Unified Estimation--Guidance Framework Based on Bayesian Decision Theory

TL;DR

This paper develops a Bayesian decision theory-based guidance law that accounts for estimation errors, using particle filtering for real-time implementation, and demonstrates its effectiveness through simulations.

Contribution

It introduces a stochastic guidance law that incorporates estimation errors and leverages particle filtering, improving upon traditional separation-based guidance methods.

Findings

The proposed guidance law effectively handles estimation errors in simulations.

Particle filtering enables real-time implementation of the guidance scheme.
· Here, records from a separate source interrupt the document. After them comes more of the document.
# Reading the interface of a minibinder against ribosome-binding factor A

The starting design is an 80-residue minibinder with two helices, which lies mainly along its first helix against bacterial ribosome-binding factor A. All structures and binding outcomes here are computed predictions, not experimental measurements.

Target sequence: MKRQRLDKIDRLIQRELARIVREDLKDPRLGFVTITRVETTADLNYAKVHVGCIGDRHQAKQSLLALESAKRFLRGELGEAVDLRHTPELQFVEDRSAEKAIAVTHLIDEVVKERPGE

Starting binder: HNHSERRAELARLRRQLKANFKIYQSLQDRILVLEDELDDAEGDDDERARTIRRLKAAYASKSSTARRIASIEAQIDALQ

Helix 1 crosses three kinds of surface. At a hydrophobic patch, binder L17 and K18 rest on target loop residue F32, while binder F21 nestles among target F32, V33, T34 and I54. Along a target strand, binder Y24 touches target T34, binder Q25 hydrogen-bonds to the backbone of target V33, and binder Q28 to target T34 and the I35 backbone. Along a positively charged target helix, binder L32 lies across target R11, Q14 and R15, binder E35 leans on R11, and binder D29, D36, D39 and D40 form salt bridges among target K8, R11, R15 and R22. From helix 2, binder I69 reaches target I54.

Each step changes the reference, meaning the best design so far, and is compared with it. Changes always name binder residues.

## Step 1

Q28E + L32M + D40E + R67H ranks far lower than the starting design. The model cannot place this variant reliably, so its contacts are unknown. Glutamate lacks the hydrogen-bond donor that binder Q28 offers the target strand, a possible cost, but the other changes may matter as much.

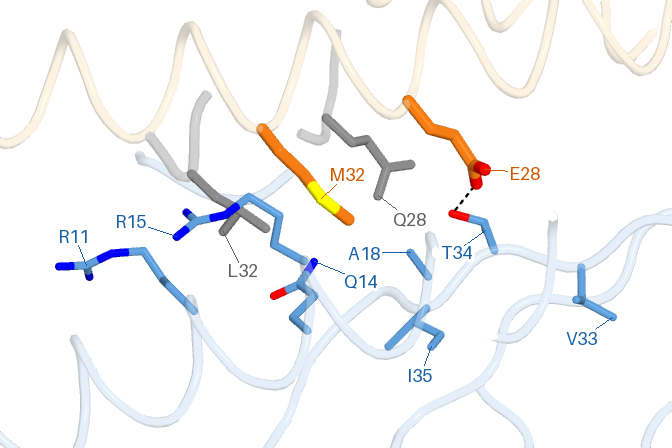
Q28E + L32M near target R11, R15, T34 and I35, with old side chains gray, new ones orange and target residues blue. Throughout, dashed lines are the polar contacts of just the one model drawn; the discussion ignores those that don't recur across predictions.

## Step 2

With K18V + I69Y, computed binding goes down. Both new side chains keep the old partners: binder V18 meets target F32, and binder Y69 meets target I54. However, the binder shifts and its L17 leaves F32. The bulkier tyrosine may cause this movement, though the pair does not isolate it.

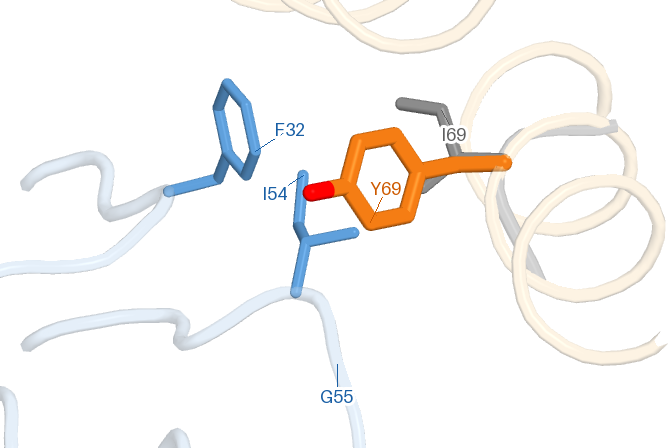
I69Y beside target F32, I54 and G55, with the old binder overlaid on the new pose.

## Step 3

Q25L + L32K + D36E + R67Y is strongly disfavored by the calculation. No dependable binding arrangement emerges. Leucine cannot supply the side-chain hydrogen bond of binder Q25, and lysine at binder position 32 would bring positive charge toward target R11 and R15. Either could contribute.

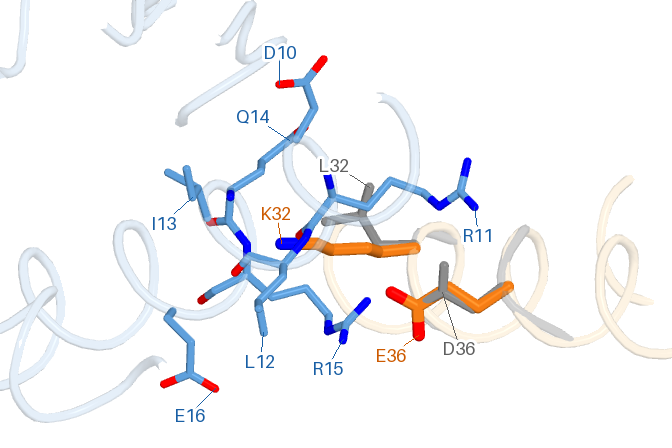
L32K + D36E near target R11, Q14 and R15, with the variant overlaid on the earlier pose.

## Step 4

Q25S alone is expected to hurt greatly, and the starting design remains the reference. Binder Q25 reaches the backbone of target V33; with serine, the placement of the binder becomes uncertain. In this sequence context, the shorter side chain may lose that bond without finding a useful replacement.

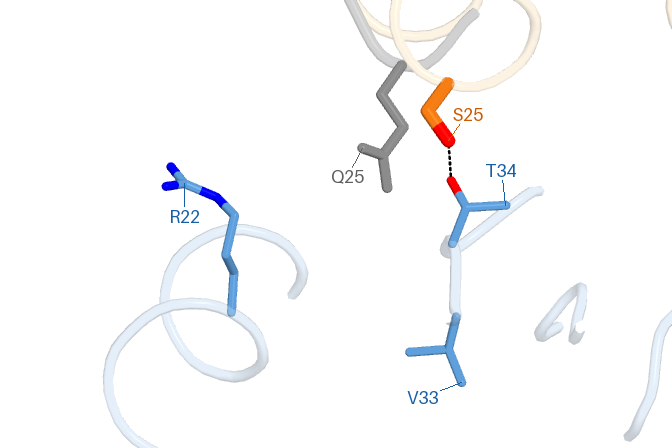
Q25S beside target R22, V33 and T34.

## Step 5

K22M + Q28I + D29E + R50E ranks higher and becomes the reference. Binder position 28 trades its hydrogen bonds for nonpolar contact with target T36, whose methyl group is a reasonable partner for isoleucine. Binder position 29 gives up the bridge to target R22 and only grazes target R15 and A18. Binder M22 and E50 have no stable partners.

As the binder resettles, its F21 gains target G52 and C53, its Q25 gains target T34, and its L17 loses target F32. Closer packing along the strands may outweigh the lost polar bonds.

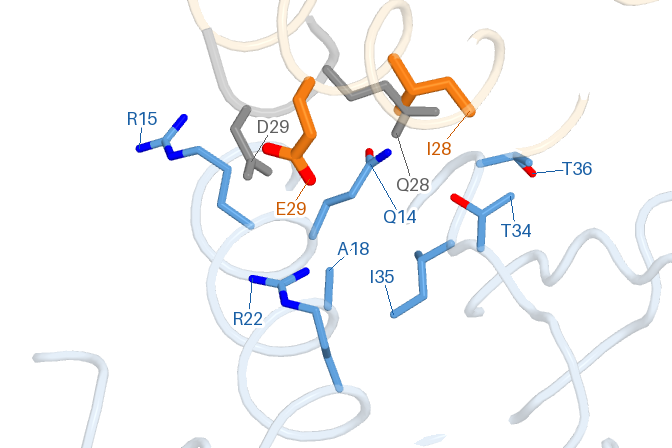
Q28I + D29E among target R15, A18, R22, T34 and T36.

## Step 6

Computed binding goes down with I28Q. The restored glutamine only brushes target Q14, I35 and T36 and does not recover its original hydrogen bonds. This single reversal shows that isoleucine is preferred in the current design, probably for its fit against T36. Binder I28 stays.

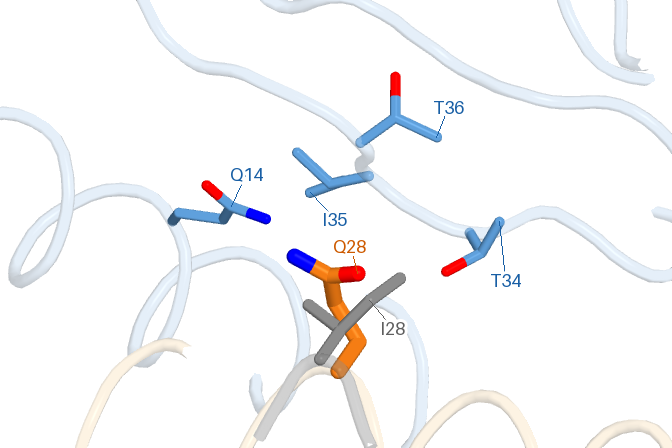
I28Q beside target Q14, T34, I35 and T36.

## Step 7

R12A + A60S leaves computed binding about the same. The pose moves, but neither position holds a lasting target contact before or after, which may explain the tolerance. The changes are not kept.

Simulation results show improved guidance performance with the new approach.

Abstract

Using Bayesian decision theory, we modify the perfect-information, differential game-based guidance law (DGL1) to address the inevitable estimation error occurring when driving this guidance law with a separately-designed state estimator. This yields a stochastic guidance law complying with the generalized separation theorem, as opposed to the common approach, that implicitly, but unjustifiably, assumes the validity of the regular separation theorem. The required posterior probability density function of the game's state is derived from the available noisy measurements using an interacting multiple model particle filter. When the resulting optimal decision turns out to be nonunique, this feature is harnessed to appropriately shape the trajectory of the pursuer so as to enhance its estimator's performance. In addition, certain properties of the particle-based computation of the Bayesian cost are exploited to render the algorithm amenable to real-time implementation. The performance of the entire estimation-decision-guidance scheme is demonstrated using an extensive Monte Carlo simulation study.